---- RECORDS SHOWN
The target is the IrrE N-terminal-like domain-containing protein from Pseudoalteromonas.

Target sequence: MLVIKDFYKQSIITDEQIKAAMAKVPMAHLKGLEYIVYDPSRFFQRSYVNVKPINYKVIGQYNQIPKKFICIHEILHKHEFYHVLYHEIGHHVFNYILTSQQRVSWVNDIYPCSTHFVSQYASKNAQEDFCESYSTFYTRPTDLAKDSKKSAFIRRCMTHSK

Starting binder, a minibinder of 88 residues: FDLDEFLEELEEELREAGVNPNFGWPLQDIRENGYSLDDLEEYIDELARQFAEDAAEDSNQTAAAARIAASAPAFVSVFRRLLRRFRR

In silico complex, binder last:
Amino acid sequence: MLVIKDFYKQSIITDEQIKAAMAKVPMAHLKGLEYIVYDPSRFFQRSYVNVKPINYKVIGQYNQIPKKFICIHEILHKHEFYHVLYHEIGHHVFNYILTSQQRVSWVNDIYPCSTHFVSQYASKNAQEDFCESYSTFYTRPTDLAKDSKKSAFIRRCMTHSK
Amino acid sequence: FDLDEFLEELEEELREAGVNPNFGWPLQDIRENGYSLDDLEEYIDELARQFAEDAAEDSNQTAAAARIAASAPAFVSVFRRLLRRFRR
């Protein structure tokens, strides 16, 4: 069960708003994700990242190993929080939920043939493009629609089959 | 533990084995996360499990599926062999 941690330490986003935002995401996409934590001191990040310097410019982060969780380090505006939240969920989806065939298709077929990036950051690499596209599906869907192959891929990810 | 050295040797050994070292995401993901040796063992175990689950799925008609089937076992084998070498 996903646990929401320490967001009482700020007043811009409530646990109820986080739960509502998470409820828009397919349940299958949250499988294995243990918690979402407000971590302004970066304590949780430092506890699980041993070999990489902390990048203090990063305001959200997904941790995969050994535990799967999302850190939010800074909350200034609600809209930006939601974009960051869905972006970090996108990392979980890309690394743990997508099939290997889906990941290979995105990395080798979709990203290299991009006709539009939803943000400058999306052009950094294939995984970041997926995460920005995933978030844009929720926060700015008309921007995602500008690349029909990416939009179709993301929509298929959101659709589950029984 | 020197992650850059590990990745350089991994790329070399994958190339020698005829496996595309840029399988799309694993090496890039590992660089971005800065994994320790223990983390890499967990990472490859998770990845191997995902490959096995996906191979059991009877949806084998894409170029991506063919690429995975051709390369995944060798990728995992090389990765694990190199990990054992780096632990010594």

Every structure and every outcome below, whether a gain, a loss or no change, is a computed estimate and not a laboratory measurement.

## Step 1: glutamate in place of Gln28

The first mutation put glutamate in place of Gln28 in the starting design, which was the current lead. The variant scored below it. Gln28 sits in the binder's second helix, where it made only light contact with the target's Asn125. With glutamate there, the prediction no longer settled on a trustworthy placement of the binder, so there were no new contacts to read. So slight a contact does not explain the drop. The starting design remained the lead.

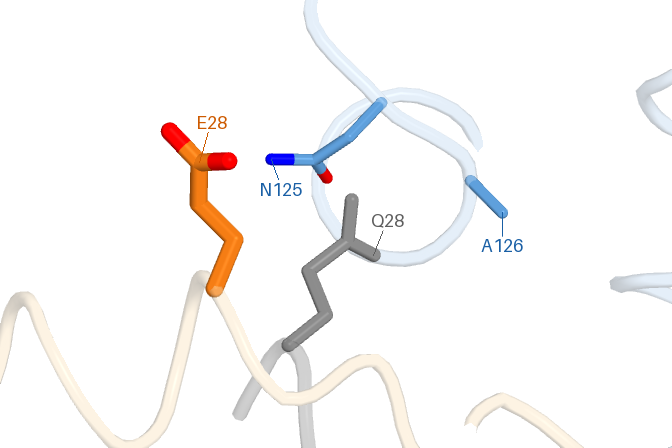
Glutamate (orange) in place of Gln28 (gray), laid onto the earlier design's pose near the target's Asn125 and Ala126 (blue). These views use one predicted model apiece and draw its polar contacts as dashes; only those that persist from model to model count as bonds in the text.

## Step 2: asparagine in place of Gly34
--------
Look through the material above and pick out each line holding the word "design".

The first mutation put glutamate in place of Gln28 in the starting design, which was the current lead. The variant scored below it. Gln28 sits in the binder's second helix, where it made only light contact with the target's Asn125. With glutamate there, the prediction no longer settled on a trustworthy placement of the binder, so there were no new contacts to read. So slight a contact does not explain the drop. The starting design remained the lead.
Glutamate (orange) in place of Gln28 (gray), laid onto the earlier design's pose near the target's Asn125 and Ala126 (blue). These views use one predicted model apiece and draw its polar contacts as dashes; only those that persist from model to model count as bonds in the text.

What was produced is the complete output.